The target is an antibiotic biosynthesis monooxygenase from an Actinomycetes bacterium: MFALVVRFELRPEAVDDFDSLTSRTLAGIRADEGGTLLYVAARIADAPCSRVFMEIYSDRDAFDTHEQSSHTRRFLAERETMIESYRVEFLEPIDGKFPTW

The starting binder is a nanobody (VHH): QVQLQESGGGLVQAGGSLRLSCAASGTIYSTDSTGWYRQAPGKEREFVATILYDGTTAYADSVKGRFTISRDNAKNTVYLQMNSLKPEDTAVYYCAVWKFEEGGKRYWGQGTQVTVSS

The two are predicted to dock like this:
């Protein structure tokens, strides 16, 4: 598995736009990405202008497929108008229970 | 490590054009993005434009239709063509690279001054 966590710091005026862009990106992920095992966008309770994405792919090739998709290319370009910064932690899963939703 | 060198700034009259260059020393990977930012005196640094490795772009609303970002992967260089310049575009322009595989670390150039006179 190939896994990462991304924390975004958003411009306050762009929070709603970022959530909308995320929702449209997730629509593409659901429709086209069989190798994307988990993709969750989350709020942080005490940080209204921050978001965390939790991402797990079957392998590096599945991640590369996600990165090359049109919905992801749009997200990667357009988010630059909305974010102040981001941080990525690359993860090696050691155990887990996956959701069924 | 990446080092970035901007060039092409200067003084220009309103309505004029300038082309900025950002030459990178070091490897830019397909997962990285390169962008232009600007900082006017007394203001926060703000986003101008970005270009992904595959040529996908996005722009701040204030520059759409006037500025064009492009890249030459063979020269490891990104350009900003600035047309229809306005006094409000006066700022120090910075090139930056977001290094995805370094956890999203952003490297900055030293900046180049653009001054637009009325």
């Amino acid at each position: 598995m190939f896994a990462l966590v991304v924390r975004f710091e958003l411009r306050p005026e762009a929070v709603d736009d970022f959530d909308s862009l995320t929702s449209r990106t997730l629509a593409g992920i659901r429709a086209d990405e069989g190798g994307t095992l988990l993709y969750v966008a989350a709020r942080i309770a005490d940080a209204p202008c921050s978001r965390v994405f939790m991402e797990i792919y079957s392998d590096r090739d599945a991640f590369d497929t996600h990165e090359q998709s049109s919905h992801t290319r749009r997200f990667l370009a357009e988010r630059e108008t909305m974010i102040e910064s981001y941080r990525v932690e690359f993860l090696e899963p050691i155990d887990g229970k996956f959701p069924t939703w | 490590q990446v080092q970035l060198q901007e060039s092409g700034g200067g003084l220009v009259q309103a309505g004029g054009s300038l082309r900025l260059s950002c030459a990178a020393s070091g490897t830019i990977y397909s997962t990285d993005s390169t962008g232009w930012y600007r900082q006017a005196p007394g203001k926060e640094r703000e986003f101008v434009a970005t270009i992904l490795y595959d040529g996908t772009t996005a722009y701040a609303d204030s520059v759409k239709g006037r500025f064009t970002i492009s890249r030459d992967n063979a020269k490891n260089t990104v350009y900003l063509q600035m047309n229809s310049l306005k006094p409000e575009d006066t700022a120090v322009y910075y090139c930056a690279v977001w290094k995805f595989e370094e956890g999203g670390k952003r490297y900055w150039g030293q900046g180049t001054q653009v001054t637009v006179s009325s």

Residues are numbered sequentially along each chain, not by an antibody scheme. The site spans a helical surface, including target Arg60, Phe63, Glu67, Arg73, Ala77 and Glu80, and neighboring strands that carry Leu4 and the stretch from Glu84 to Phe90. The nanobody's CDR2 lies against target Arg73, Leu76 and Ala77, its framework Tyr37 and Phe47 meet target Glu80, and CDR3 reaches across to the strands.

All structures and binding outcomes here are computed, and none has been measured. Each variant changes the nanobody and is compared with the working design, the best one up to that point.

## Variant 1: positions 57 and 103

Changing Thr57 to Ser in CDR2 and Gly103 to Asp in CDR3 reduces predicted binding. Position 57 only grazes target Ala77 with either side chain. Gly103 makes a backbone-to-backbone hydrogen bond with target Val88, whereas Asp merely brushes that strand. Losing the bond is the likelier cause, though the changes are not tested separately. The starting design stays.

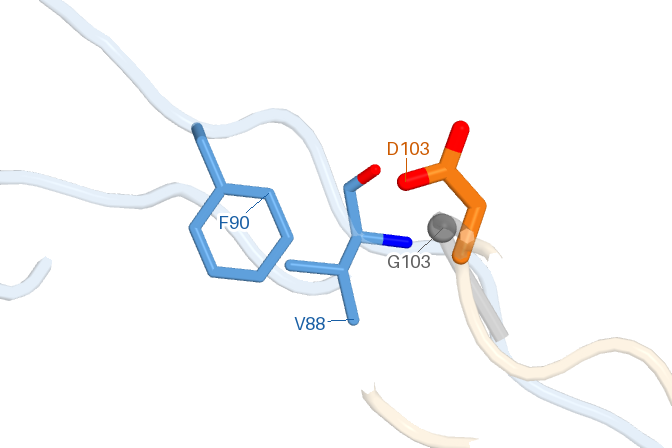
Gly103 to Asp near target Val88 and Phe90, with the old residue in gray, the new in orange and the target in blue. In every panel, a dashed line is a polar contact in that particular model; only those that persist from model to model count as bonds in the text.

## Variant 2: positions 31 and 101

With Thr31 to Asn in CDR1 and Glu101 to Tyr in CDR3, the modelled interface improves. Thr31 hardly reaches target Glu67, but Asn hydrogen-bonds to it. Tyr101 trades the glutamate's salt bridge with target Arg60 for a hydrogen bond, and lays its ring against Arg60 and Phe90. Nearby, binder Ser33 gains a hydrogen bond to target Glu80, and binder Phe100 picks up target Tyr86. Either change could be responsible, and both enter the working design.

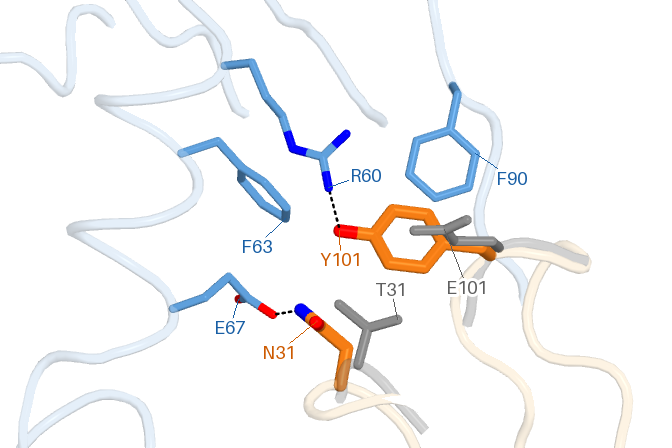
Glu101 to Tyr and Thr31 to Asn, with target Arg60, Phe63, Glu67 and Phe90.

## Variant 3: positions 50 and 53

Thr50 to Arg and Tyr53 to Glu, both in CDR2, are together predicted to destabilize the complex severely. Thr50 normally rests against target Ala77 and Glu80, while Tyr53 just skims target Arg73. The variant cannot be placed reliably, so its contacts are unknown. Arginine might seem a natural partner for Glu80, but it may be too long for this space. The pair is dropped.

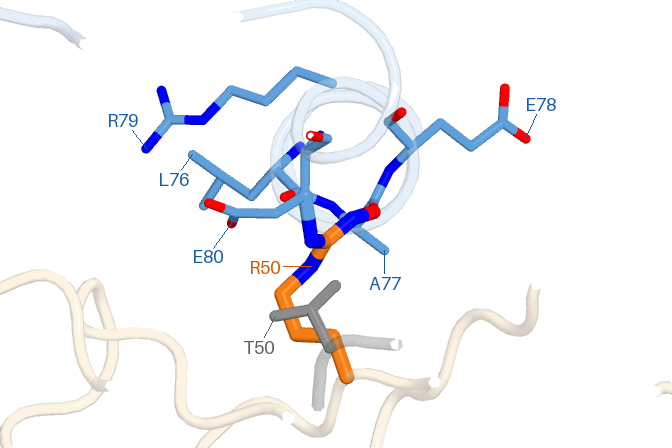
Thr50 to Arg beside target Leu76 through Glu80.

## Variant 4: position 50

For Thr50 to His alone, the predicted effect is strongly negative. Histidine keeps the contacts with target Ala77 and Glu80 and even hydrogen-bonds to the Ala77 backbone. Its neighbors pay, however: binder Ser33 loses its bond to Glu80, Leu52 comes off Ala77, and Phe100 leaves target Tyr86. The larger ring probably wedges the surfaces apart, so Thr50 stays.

______________________________

## Exercise directions:
Gather up, from the records above, each line where the word "working" appears.

## Written solution:
All structures and binding outcomes here are computed, and none has been measured. Each variant changes the nanobody and is compared with the working design, the best one up to that point.
With Thr31 to Asn in CDR1 and Glu101 to Tyr in CDR3, the modelled interface improves. Thr31 hardly reaches target Glu67, but Asn hydrogen-bonds to it. Tyr101 trades the glutamate's salt bridge with target Arg60 for a hydrogen bond, and lays its ring against Arg60 and Phe90. Nearby, binder Ser33 gains a hydrogen bond to target Glu80, and binder Phe100 picks up target Tyr86. Either change could be responsible, and both enter the working design.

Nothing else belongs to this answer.